ISLAMABAD, March 8 (NNN-AGENCIES) — Pakistan has detained more than 100 suspected militants, the country’s interior ministry said, amid an ongoing crackdown on extremist groups prompted by weeks of high tension with neighbouring India.
Members of two Pakistani militant groups accused of attacks on Indian soil were targeted in the operation, which was announced Monday following an insurgent attack in the disputed Himalayan region of Kashmir that killed 40 Indian paramilitaries last month.
“Law enforcement agencies have taken 121 people under preventive detention as of today,” the interior ministry said in a statement.

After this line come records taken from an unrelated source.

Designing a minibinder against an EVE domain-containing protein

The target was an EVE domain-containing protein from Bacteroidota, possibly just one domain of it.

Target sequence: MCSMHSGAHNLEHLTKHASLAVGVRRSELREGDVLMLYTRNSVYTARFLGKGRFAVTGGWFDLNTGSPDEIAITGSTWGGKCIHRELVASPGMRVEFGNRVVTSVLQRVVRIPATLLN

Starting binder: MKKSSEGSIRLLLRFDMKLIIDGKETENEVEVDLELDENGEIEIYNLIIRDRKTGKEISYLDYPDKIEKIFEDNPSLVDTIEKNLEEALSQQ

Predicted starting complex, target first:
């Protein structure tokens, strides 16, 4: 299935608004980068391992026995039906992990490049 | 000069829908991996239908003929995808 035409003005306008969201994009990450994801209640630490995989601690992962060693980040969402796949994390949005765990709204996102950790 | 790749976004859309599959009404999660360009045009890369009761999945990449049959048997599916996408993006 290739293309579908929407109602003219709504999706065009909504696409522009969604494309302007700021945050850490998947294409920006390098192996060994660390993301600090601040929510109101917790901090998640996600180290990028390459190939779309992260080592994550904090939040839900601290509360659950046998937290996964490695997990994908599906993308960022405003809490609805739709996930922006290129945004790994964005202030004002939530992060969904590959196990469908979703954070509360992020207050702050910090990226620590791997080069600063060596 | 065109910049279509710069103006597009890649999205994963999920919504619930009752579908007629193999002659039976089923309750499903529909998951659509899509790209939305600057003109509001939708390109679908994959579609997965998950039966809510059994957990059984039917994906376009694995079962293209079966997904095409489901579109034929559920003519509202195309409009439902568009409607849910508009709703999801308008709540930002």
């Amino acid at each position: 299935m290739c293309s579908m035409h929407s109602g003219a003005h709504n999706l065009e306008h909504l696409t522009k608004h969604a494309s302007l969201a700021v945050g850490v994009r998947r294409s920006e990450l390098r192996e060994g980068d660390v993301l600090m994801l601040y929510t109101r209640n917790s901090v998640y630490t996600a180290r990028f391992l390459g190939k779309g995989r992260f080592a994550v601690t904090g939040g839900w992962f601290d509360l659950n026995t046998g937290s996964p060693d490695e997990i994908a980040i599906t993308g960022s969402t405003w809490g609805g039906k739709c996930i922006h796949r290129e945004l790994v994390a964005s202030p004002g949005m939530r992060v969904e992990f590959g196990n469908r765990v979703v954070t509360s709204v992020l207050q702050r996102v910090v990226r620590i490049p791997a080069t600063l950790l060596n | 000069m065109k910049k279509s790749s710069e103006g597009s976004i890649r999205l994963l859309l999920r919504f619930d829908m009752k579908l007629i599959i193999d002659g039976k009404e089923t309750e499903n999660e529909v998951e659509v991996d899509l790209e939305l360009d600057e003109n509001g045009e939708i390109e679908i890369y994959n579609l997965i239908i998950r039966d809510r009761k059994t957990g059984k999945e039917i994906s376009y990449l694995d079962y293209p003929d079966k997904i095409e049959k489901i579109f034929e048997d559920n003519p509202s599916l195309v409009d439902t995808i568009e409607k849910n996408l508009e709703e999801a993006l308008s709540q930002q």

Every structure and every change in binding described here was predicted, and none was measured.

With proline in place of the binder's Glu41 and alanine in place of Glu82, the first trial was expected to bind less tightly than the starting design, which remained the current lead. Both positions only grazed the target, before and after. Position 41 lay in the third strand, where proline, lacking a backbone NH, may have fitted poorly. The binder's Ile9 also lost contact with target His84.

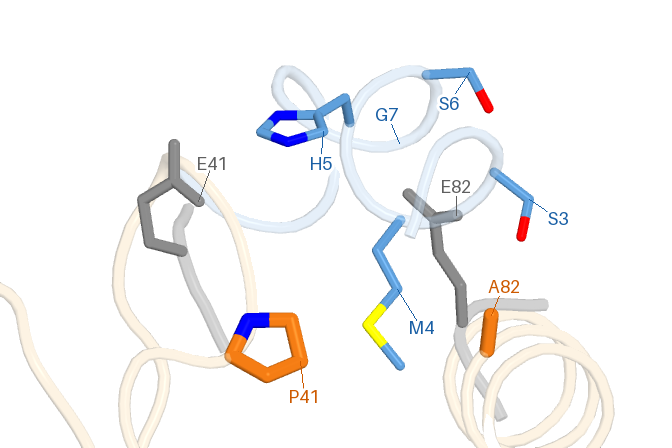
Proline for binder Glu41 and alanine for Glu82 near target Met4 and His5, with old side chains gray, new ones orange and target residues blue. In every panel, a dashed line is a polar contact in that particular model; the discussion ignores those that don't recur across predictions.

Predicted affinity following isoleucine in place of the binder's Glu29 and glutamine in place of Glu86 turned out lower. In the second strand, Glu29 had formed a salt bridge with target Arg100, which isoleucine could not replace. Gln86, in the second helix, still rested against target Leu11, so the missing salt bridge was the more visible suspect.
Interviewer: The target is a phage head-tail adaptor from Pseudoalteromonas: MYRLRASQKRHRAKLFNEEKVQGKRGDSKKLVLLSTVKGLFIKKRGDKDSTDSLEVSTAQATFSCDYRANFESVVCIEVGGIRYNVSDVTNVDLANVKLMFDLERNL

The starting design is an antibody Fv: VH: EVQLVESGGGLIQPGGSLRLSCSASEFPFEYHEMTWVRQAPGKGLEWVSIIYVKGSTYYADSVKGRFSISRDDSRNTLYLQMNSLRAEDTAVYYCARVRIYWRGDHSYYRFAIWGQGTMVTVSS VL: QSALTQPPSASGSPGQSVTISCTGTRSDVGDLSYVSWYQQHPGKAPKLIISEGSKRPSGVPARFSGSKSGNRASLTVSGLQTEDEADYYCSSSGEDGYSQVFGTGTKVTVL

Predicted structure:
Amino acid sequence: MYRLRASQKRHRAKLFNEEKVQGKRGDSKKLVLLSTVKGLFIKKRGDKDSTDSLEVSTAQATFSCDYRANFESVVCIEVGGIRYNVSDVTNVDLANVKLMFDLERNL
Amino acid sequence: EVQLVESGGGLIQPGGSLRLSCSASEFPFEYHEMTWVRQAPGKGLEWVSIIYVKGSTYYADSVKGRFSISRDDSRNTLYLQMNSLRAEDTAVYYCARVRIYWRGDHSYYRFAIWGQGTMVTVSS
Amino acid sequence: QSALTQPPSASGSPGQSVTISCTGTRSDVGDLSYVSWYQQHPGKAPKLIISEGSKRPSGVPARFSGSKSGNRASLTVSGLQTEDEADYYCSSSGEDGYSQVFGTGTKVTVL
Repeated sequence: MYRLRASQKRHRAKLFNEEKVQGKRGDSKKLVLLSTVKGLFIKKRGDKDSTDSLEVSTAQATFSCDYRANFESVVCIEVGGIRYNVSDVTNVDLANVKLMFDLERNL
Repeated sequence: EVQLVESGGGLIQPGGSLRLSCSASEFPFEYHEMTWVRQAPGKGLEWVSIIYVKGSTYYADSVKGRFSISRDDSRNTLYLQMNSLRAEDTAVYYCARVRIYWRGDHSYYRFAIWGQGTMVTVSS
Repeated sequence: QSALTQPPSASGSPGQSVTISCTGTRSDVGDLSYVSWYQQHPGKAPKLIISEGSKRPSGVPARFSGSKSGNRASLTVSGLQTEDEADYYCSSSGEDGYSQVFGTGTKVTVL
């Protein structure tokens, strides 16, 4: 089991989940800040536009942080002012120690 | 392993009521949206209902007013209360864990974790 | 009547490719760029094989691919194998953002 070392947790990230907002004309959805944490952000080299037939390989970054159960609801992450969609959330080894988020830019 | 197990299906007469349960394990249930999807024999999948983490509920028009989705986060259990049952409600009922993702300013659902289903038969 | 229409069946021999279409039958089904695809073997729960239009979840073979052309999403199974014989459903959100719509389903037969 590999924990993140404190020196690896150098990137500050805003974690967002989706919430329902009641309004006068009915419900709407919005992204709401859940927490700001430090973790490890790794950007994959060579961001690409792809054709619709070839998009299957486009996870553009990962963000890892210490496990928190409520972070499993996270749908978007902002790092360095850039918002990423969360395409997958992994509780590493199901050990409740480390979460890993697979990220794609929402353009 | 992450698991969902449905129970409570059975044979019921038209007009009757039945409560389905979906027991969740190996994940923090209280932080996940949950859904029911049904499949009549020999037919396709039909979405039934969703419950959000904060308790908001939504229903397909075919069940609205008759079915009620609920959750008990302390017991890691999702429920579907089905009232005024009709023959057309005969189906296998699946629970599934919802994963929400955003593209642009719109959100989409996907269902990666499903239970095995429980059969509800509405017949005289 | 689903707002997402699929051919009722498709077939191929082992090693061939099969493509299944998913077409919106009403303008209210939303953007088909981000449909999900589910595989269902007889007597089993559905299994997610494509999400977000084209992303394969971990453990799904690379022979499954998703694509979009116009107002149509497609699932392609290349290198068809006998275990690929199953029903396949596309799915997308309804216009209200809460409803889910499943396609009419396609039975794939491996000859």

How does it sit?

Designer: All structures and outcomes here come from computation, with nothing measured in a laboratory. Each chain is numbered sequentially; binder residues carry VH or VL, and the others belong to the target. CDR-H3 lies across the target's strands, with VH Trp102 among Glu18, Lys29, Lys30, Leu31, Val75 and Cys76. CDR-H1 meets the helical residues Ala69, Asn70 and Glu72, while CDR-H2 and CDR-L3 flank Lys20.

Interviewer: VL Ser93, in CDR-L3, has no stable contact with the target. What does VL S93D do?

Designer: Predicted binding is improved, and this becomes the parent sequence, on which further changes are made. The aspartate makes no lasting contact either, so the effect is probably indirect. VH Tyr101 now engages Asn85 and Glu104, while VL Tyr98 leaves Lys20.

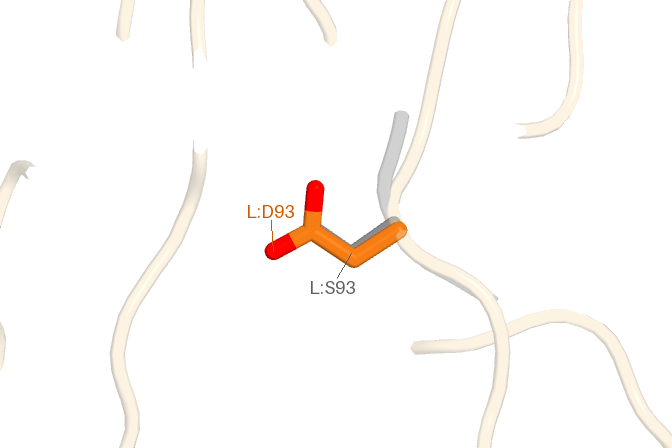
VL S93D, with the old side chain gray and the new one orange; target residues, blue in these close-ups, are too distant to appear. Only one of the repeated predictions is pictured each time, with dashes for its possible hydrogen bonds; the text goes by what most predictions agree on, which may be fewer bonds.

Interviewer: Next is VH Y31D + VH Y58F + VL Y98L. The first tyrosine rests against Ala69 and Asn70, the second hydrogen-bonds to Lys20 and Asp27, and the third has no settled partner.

A government official said that security forces detained members of Jaish-e-Mohammad (JeM), which claimed responsibility for the February suicide attack, and UN-listed terrorist organisation Jamaat-ud-Dawa (JuD).
India says JuD is a front for the militant Lashkar-e-Taiba (LeT) group, which it accuses of carrying out the 2008 Mumbai terror attacks which killed more than 160 people.
JuD leader Hafiz Saeed is wanted by the US but has largely operated freely in Pakistan in the past, despite a US$10 million US bounty on his head.
Nearly 200 religious schools, along with several hospitals and other charitable organisations run by the militant groups, have been seized and their operations turned over to provincial governments, the interior ministry said.
The crackdown was part of an ongoing drive against proscribed organisations and not conducted under pressure from India, interior minister Shehryar Afridi claimed on Tuesday.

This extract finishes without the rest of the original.